Remember Who You Are
Excerpt from the Book
Chapter One
The Golden Cord
A woman stands by a window on a sweet spring morning and she weeps for something she cannot name. She has everything she imagined she could ever want, yet on this day she is empty and filled with a yearning that has no face. Feeling in the world but not of it, she performs the tasks of everyday life in a solitude that enfolds her like a cocoon.
The woman in the window is not alone. No matter what culture or
spiritual tradition we are born into, human beings share her yearning.
Our universal legacy of poetry, myth, and story suggests we are born
connected to something beyond what we consciously recognize as
reality—often called Spirit, God, Higher Power, Intuition, Essence. It
is this mysterious connection that William Wordsworth writes of in his
“Ode to Immortality”:
Our birth is but a sleep and a forgetting:
The Soul that rises with us, our life’s Star,
Hath had elsewhere its setting,
And cometh from afar:
Not in entire forgetfulness,
And not in utter nakedness,
But trailing clouds of glory do we come
From God, who is our home …
As we become part of the human community, we lose sight of our spiritual connection. Across cultures, in stories and myth, heroes and heroines search for this missing sense of “home.” Wordsworth describes this forgetting in this way:
There was a time when meadow, grove, and stream,
The earth, and every common sight,
To me did seem
Appareled in celestial light,
The glory and the freshness of a dream.
It is not now as it hath been of yore;—
Turn wheresoe’er I may,
By night or day,
The things which I have seen I now can see no more.
What is this “celestial light” we once knew? Why do we stop seeing
it? How can we find it again?
We search for answers outside ourselves for a long time before we realize we are looking in the wrong direction. Legends portray the seeker climbing the tallest mountains and searching the deepest oceans for silver and gold. After a long and difficult passage, the heroine realizes the real treasure is something she had all along. The Holy Grail goes by many names, but it is her own spirit she seeks.

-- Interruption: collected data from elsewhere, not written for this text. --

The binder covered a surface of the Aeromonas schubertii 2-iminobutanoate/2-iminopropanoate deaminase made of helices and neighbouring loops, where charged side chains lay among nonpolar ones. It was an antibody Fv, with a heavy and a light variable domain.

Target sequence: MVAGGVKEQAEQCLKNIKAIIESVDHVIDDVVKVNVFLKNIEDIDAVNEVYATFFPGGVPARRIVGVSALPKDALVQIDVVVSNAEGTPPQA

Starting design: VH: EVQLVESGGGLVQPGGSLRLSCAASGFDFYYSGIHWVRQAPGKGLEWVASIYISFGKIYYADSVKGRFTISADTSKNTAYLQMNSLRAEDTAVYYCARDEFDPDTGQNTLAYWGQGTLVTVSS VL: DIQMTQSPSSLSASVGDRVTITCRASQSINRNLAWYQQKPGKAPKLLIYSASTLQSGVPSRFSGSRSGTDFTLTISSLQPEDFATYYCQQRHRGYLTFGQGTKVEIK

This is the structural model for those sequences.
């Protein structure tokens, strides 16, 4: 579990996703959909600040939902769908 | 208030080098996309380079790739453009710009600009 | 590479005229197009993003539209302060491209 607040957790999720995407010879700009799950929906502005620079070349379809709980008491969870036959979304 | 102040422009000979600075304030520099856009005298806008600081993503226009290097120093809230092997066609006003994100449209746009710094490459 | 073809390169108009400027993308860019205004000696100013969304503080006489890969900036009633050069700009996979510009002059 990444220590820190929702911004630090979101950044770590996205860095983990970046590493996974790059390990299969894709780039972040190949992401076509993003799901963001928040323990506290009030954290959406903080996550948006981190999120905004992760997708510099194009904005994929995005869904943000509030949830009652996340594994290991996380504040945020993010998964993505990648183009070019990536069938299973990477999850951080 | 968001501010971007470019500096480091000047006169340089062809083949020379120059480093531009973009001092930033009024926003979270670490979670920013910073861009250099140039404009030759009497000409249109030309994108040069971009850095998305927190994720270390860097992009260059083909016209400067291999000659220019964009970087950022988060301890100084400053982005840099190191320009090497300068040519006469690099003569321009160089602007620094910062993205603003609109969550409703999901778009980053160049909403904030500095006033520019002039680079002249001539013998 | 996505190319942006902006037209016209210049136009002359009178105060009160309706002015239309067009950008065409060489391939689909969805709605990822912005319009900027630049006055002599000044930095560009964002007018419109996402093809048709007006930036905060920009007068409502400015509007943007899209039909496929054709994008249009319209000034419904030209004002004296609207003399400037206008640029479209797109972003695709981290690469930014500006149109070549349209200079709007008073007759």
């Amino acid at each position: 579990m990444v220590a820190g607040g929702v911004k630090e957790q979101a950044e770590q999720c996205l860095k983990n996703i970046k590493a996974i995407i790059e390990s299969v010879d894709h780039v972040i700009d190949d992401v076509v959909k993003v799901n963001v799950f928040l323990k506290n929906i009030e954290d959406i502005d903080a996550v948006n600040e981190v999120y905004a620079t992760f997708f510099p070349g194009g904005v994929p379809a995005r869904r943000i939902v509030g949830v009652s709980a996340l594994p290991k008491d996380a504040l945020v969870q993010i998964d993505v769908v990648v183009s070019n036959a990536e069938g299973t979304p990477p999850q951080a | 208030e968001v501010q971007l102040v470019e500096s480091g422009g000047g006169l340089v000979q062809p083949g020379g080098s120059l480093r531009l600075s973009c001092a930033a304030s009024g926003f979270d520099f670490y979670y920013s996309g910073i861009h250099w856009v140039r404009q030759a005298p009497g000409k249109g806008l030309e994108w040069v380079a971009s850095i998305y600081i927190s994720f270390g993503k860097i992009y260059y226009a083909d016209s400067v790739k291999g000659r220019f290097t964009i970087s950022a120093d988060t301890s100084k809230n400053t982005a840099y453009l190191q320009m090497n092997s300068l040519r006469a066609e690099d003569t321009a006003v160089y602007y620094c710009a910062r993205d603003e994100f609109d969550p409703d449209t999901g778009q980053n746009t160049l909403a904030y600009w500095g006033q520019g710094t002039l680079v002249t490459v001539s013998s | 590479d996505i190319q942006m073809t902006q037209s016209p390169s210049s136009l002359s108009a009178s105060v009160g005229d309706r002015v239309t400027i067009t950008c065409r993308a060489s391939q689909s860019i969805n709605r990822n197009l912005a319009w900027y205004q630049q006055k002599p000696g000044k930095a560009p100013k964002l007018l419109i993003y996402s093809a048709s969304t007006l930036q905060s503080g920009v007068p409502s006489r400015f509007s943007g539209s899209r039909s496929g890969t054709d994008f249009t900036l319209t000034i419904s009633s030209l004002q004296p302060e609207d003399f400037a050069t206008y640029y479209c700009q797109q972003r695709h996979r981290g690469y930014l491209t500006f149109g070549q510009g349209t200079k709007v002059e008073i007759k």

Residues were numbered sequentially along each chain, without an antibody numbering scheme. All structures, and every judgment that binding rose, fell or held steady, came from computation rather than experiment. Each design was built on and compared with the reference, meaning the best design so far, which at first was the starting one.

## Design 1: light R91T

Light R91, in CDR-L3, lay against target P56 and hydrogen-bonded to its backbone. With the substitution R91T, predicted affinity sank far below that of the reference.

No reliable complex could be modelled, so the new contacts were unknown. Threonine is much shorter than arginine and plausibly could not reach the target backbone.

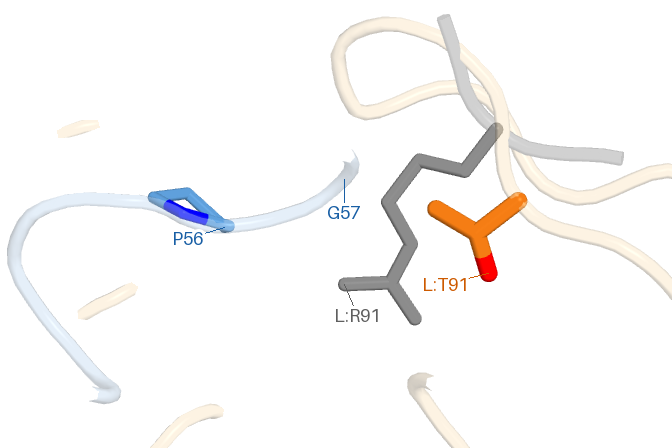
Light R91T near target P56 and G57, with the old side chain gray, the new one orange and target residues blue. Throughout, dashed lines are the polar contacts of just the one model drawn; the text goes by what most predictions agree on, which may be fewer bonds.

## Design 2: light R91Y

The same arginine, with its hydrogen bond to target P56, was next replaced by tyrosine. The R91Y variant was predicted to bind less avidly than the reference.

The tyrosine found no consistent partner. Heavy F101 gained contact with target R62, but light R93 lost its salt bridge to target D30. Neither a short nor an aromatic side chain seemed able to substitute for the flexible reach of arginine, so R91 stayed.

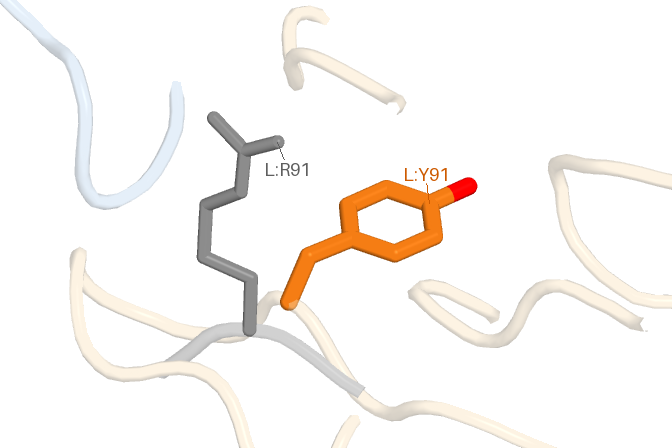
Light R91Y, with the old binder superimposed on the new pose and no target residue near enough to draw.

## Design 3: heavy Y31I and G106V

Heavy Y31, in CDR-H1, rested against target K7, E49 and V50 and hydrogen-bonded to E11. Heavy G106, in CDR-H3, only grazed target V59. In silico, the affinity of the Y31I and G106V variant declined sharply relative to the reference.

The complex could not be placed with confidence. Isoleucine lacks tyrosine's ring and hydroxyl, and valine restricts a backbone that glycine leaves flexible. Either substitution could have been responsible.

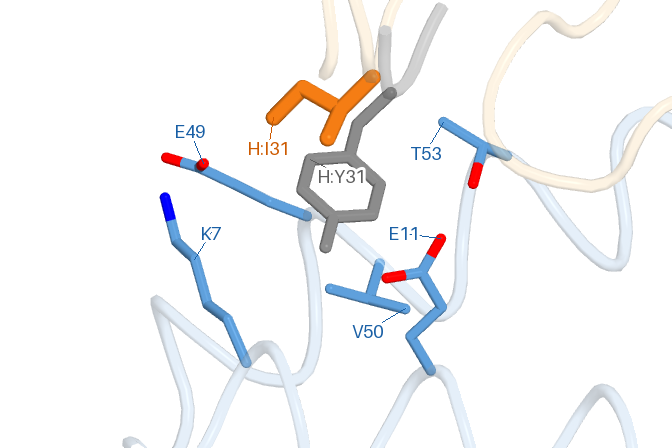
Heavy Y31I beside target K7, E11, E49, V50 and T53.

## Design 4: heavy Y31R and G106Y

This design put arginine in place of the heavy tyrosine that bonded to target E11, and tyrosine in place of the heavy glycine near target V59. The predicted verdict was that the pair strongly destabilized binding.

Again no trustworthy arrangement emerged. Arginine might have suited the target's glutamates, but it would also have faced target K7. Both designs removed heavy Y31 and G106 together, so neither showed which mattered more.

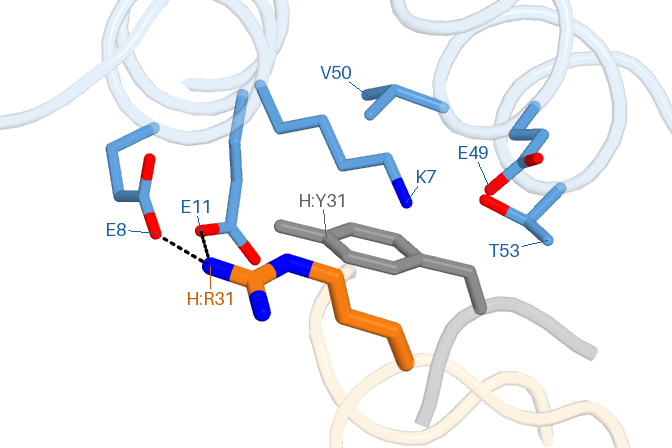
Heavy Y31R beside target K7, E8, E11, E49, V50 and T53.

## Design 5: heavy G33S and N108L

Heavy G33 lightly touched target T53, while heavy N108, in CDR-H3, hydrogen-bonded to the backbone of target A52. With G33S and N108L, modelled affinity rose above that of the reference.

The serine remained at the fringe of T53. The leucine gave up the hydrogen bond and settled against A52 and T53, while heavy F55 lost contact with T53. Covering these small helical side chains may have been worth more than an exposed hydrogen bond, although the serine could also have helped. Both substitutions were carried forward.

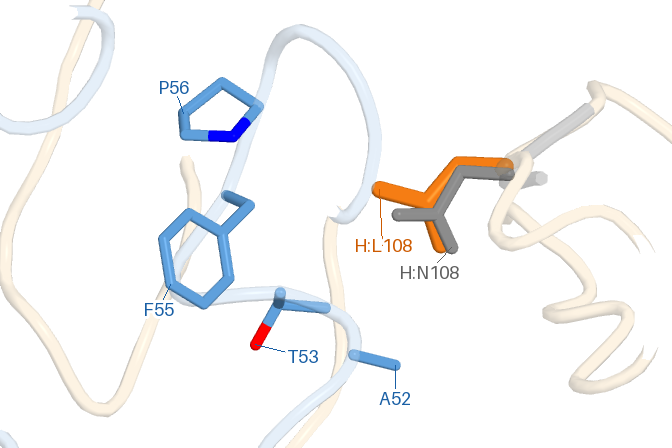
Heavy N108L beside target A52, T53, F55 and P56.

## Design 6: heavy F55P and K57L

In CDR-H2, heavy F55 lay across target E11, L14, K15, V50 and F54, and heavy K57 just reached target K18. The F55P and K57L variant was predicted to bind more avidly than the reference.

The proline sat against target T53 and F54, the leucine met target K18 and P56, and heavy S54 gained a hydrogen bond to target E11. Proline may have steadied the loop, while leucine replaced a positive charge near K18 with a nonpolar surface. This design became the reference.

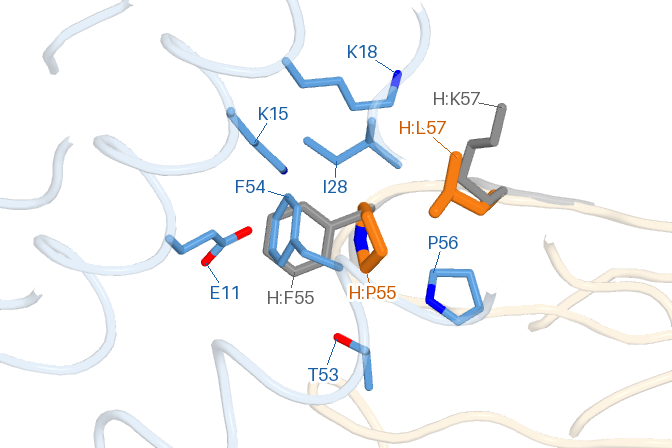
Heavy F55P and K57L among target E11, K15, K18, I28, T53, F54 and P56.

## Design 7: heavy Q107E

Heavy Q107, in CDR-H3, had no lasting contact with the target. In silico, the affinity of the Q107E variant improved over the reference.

What is the human spirit? Spirit, the vital principle or animating
force within living beings, is one of many words that attempt to
grasp the enormity of what a person is beyond the narrative that
defines him or her in a particular place and time. We refer to
Spirit as a spark, perhaps because it reflects a glimmer of
recognition that rises when we hear the word. Maybe it is a bit of
brilliance from the place we come from.
Although definition eludes us, when Spirit fills us, we feel buoyant,
complete, and alive. We have direction. Life is meaningful. And when we
are empty of Spirit, we feel bereft, depressed, oppressed, and, like the
woman in the window, lonely and longing. The deepest wish of the human
heart is to know that Spirit, that essential, original self. If we can
remember who we really are, the connection will sustain us through times
of greatest challenge.
A Native American legend says we are born with an invisible golden cord that connects the top of our heads to the Spirit world from which we came. This cord of gold helps us in our passage to the human world. As infants, when we are frightened, tired, or bewildered, we draw strength from it. As the skin thickens, covering the fontanel on our infant skulls in the first months of life, the cord gets smaller. Finally it disappears. We forget all we have known of our own true self as we enter fully into the world of families, community, and culture. Remenbering that essence, reestablishing connection to that “invisible Golden Cord,” is what I believe to be the purpose of each human life.
Experiencing our lives in a physical body, we are engulfed and encased by early events and circumstances. When we smile at Mother, she smiles back. That feels good, so we do it again. When we run into the street, Father gets upset. This is frightening, and we don’t repeat our mistake. Then influences beyond our immediate families develop the socialized person we are becoming. We learn more about life, love, and personal values from peers, school, movies, songs, and by watching the relationships around us. We create beliefs about who we are based on what we understand the world to be and what others tell us we are.
As we grow accustomed to the outside world of rules, beliefs, and structures, we forget that our Spirit has its own truth, set of laws, and wisdom, our essence. We often think all we are is a social construct. Though we may refer to our ‘origins,’ we stop short of the source of truth that resides deep and forgotten inside us. Yet this inner presence is the well from which our highest humanity and deepest wisdom is drawn. A woman’s rediscovery of her essence begins with a journey to remember and reclaim this source.
Home is a metaphor for our inner life. The woman in the window who has lost her way is every woman who longs for connection within. Paradoxically, a sacred relationship to our home—to ourselves and our inner lives—can begin with departure. We must leave home to come home. In leaving, we lose nothing, but in finding the home that was lost, we gain everything.